In July this year, the Left of UK Politics was rightly impressed with Mhairi Black’s maiden speech to the House of Commons. One part of that which particularly resonated on social media was her reference to Tony Benn’s “weathercocks and signposts” (6:20 in her speech)
“In politics there are weathercocks and signposts – weathercocks will spin in whatever direction the wind of public opinion may blow them, no matter what principle they may have to compromise.
And there are signposts, signposts which stand true and tall and principled.
Tony Benn was right when he said the only people worth remembering in politics were signposts.”
A round condemnation of MPs who vote according to whatever happens to be popular instead of what they believe to be right – and in particular a condemnation of those Labour MPs who abstained on key issues (as the party whip dictated).
Fast forward to the last few weeks, and many of those same people who celebrated Mhairi Black’s speech, who themselves shared Tony Benn’s words as an example of how an MP should be, are now condemning Labour MPs who disagree with Jeremy Corbyn on a number of divisive issues.
(most notably ISIS / Syria, and what our response should be)
This strikes me as hypocrisy of a rather extreme sort. Even more so when we remember just how incredibly rebellious Jeremy Corbyn himself was as a backbench MP.
For people who four months ago demanded that our MPs stand up and be counted to disparagingly label these MPs ‘Blairites’ and even ‘red Tories’ for doing just that – for, in a word, being signposts – shows a breathtaking lack of self-awareness.
Particularly as the chief argument for why these MPs should be forced to vote against their principles is “most members agree with Corbyn”. Isn’t that ‘being a weathercock’? That was a terrible crime in July.
Either you want our MPs to stand by their principles, or you don’t. It doesn’t magically become okay for them to lack a backbone when their principles clash with yours.
(and let’s be clear – military action is a very serious matter of conscience issue. It would be expected for this to be a free vote – for Corbyn to threaten a three-line whip for as long as he did & only allow the free vote under sufferance (following several threats of resignation) is not the ‘more democratic’ party we were promised – nor would it allow for the principled MPs that we all claimed we wanted back in July)
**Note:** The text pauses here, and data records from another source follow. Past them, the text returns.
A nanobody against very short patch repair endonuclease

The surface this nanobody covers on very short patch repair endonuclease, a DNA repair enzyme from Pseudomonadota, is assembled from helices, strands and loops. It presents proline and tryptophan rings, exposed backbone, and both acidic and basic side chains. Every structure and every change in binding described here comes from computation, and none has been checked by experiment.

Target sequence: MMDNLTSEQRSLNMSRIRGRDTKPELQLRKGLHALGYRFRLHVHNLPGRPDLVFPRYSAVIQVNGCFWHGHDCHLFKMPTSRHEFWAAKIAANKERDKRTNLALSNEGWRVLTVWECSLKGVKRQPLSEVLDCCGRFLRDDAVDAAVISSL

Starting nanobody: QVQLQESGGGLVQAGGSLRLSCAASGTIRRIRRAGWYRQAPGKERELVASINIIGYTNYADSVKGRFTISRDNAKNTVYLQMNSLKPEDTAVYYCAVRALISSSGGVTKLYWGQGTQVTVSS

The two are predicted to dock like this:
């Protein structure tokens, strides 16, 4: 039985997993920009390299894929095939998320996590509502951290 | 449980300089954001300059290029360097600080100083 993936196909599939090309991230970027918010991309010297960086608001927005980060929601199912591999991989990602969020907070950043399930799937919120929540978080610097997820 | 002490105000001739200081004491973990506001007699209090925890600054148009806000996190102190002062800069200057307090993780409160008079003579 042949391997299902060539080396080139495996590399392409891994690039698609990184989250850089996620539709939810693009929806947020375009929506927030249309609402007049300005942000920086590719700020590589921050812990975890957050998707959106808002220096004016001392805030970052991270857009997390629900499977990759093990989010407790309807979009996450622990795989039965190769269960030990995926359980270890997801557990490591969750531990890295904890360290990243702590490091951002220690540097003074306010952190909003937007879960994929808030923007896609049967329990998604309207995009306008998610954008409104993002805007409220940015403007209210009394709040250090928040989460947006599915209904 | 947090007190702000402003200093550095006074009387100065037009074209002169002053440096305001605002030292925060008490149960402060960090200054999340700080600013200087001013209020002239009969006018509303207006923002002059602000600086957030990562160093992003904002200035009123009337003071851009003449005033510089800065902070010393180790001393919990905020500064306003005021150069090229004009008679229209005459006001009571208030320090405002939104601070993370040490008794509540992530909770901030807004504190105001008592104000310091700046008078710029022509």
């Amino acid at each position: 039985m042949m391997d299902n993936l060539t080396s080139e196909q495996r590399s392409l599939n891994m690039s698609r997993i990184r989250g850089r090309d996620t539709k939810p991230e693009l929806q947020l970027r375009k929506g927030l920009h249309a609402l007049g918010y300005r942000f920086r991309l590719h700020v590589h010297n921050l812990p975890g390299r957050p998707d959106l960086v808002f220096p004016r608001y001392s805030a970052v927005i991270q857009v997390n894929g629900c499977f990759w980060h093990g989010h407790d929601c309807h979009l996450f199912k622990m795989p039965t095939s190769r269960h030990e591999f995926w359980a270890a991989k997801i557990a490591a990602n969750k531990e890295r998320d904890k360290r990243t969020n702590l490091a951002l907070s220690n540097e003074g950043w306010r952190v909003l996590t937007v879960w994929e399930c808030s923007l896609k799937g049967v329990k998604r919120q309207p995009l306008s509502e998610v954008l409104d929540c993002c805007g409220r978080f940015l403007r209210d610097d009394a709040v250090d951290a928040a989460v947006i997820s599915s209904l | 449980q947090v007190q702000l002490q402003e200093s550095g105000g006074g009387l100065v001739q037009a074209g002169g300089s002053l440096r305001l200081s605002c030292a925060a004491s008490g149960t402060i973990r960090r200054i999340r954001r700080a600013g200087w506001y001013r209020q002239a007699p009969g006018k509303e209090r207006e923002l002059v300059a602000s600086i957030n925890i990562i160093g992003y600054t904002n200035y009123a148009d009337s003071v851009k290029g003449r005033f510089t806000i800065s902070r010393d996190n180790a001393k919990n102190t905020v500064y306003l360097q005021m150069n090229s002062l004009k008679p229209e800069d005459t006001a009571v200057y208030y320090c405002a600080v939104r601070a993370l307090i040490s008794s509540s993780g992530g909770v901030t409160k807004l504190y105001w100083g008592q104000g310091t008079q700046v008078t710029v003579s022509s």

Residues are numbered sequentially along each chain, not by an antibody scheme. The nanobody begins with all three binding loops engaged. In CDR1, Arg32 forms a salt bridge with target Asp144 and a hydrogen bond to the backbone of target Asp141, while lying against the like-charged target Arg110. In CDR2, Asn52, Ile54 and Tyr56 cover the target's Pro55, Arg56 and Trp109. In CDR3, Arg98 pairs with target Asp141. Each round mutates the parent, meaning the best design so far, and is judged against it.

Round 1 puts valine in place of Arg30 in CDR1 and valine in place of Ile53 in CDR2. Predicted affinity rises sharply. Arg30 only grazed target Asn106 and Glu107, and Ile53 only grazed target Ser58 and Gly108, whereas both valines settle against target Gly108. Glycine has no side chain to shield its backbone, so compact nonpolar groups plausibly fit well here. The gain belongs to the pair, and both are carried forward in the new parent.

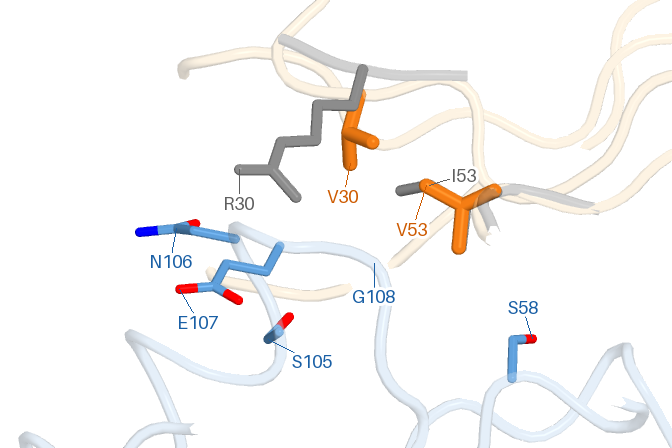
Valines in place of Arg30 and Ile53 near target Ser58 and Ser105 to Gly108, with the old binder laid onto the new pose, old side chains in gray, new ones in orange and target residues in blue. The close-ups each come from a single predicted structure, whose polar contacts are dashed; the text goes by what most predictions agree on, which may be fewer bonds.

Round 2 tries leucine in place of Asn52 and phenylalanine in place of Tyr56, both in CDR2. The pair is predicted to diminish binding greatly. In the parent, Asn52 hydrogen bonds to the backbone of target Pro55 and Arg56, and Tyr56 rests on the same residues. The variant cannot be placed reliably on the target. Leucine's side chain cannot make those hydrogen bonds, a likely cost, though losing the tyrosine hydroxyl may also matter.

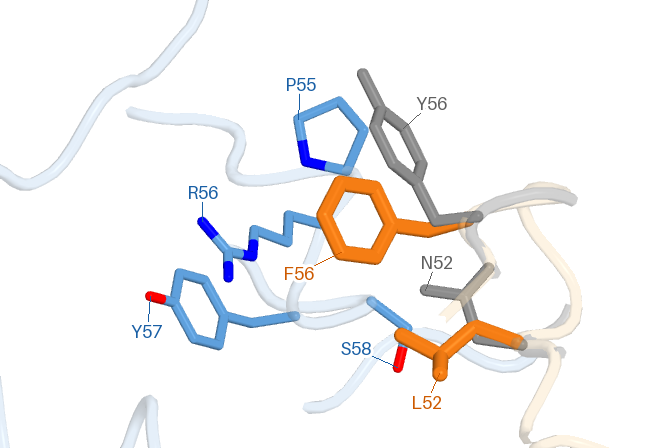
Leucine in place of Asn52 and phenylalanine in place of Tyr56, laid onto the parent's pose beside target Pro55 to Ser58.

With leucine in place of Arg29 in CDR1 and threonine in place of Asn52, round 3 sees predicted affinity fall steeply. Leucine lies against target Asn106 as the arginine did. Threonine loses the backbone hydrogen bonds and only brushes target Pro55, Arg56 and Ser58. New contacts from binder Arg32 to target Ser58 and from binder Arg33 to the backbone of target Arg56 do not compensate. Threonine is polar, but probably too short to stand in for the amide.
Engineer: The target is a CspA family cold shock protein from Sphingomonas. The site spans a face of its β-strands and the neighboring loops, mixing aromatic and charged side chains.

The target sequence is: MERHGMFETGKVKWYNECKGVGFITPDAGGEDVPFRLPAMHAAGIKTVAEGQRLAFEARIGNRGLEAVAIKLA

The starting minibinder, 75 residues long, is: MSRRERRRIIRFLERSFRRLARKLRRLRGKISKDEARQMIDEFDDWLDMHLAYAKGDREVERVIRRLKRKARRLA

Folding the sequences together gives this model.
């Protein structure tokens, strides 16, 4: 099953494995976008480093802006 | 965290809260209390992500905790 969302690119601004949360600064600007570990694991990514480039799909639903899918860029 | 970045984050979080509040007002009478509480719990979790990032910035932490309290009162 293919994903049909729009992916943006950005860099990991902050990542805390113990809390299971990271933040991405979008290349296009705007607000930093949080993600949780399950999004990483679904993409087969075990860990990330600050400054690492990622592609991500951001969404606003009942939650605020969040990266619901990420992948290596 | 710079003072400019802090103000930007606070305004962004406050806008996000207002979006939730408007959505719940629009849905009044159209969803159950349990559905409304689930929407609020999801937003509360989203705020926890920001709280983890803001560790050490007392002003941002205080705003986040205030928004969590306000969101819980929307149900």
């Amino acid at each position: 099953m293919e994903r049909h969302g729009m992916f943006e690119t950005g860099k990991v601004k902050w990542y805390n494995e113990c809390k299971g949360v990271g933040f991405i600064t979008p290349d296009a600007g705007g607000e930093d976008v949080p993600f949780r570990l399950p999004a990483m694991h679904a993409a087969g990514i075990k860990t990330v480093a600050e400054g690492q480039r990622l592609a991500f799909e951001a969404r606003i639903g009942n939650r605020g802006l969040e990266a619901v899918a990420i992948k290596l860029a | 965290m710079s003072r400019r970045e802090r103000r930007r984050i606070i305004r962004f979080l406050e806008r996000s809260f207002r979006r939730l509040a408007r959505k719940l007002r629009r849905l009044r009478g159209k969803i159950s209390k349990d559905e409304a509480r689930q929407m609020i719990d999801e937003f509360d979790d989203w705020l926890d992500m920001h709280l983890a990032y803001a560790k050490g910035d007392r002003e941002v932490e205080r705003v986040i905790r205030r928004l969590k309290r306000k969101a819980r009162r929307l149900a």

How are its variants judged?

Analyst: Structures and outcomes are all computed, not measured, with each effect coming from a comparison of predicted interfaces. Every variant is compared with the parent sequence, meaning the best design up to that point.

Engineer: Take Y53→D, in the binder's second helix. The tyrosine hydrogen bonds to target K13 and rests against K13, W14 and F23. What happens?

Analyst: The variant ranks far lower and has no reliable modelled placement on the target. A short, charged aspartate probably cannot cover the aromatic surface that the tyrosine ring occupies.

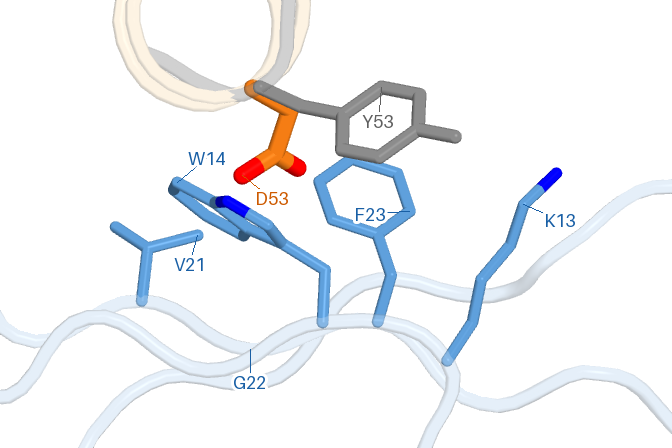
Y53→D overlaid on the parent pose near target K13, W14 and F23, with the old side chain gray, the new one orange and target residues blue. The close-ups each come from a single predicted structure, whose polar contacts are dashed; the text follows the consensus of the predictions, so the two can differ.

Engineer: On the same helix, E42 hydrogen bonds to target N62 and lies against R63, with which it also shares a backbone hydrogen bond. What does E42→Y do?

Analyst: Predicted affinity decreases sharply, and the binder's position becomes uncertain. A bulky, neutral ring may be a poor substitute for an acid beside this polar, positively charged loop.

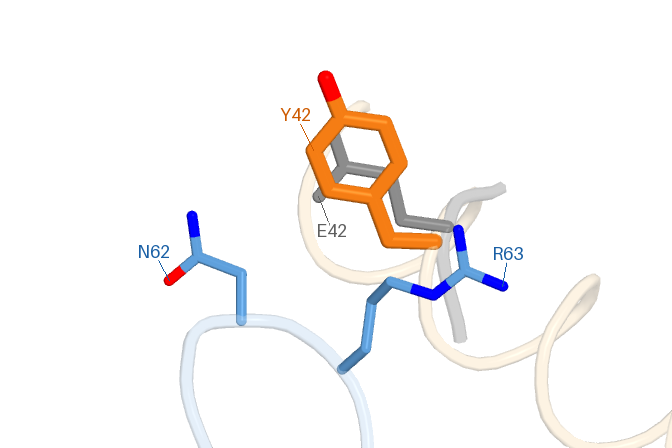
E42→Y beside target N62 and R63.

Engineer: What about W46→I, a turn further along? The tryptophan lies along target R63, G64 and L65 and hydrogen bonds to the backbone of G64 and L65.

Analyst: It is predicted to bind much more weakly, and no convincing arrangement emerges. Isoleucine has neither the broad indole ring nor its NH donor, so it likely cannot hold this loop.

This is not an isolated example. It seems increasingly the case that anything other than full-throated obedience to Jeremy Corbyn and his exact political outlook will see one labelled a Tory, and start people crying for a ‘purge’ (not, I should point out, by senior aides in the party, but by those would label themselves Corbyn supporters)
This is not even vaguely approaching party democracy. This is a shouting down of dissent.
I’m firmly on the left of our party. If I had to vote on air strikes, I’d probably vote ‘no’ (although my position on military action is more complex). But this sort of totalitarian “you’re with Corbyn or against him” attitude that many of his supporters publicly express is astonishingly toxic, and it doesn’t belong in our party.
The Labour Party works only because it has members from across the spectrum of the left; our ‘broad church’ synthesises and moderates ideology (from the left and the right of the party) into policies which make us electable while still achieving our core goals.
Or at least, that’s what meant to happen. Talking of purging party members and MPs who don’t obey every command from on high is horrifyingly authoritarian – and frankly does not make me hopeful for what our party would look like if such attitudes became normal practice.
If your position is good enough, then you can persuade dissenters of its merits. If you have to deny them a voice then you’re half-way to admitting just how weak your argument is.
If you’re purging everyone who disagrees with you, if you’re demanding that all party members think and behave exactly the same way, and that any & all dissent be punished with exile from the party… then you don’t want (and have never wanted) ‘signpost’ MPs.
You want a politburo.
Edit: this post was originally written on the morning of the 30th, when Jeremy Corbyn had yet to concede on allowing the free vote on Syria. I have updated this post to reflect the change in party policy.